The purpose of this study was to investigate the effects of the meditation-based intervention on obsessive-compulsive disorder (OCD).
The following databases were searched up to April 2021: the Cochrane Central Register of Controlled Trials (CENTRAL), EMBASE, Medline (via PubMed), PsycARTICLES, 4 Korean databases (Korean Medical Database [KMbase], Koreanstudies Information Service System [KISS], National Digital Science Library [NDSL], and Oriental Medicine Advanced Searching Integrated System [OASIS]), and China National Knowledge Infrastructure (CNKI).
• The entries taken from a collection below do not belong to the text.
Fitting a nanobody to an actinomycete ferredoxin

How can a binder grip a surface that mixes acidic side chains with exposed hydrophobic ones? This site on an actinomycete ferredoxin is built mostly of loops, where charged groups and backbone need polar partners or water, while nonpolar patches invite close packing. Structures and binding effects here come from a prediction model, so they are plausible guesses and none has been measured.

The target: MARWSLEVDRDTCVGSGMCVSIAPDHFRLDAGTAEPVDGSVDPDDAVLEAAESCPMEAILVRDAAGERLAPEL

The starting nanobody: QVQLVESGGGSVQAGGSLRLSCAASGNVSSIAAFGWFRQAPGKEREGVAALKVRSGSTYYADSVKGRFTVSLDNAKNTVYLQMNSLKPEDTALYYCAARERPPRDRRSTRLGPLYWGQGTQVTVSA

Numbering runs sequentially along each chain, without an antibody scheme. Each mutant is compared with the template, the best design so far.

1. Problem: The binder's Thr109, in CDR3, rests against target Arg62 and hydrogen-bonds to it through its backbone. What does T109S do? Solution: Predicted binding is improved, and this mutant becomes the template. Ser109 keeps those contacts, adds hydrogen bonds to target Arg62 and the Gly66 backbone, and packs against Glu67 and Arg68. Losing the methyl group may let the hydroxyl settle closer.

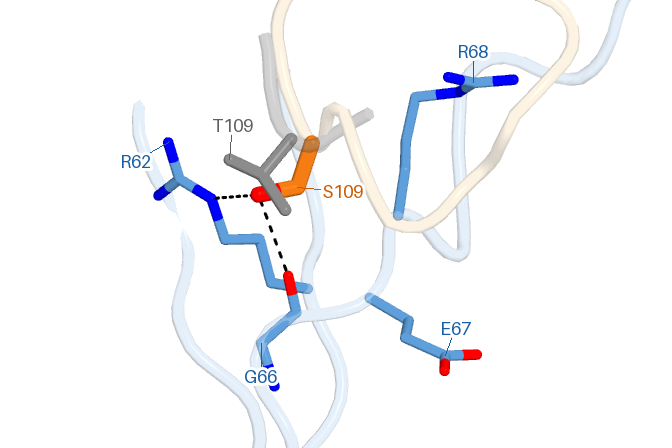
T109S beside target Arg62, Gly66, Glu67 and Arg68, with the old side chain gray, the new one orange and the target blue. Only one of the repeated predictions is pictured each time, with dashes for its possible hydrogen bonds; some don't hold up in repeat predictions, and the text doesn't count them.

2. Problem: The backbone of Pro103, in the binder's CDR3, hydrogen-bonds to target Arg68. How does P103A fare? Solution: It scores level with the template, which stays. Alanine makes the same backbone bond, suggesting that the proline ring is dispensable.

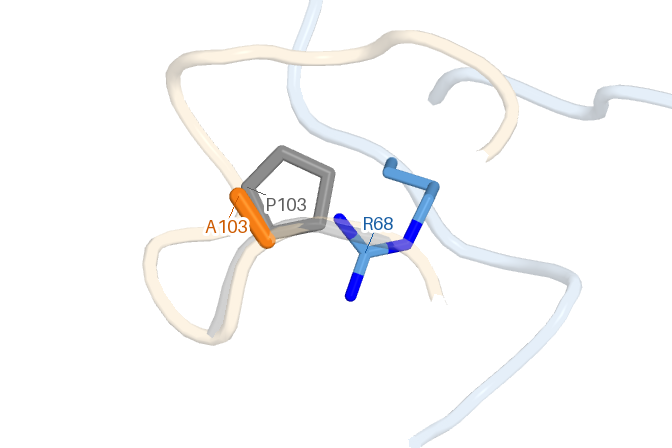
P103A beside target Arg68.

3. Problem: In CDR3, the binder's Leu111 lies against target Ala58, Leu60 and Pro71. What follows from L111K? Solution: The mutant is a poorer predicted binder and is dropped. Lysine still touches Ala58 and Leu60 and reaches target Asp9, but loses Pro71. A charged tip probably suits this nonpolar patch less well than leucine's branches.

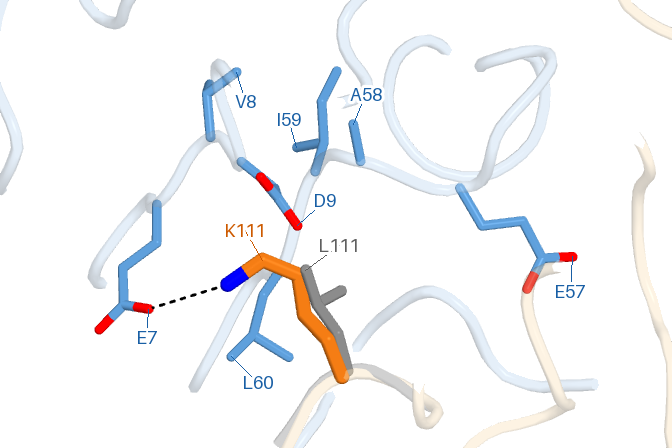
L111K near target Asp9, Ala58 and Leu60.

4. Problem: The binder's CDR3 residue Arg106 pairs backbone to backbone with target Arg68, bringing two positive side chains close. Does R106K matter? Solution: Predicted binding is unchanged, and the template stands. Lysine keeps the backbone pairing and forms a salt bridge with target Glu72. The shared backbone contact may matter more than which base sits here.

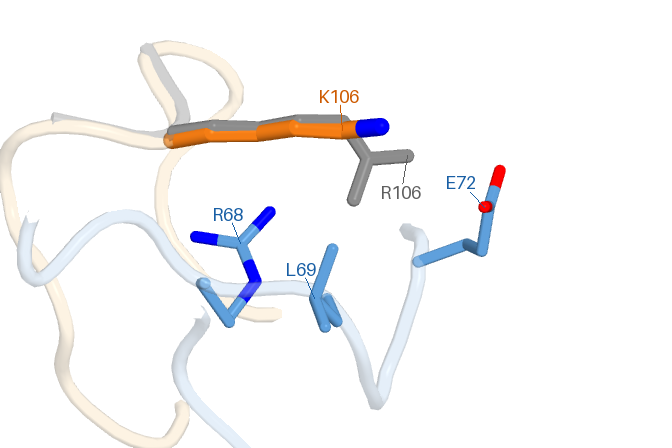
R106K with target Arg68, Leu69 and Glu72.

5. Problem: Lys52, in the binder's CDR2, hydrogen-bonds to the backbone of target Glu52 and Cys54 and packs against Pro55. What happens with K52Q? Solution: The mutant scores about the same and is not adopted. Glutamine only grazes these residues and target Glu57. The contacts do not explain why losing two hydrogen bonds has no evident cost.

The search terms related to meditation-based intervention and OCD were used. This systematic review was based on the Preferred Reporting Items for Systematic Reviews and Meta-Analyses. The selected articles were evaluated using the Cochrane risk of bias tool. The Review Manager (RevMan) 5.4 was used to perform the meta-analysis.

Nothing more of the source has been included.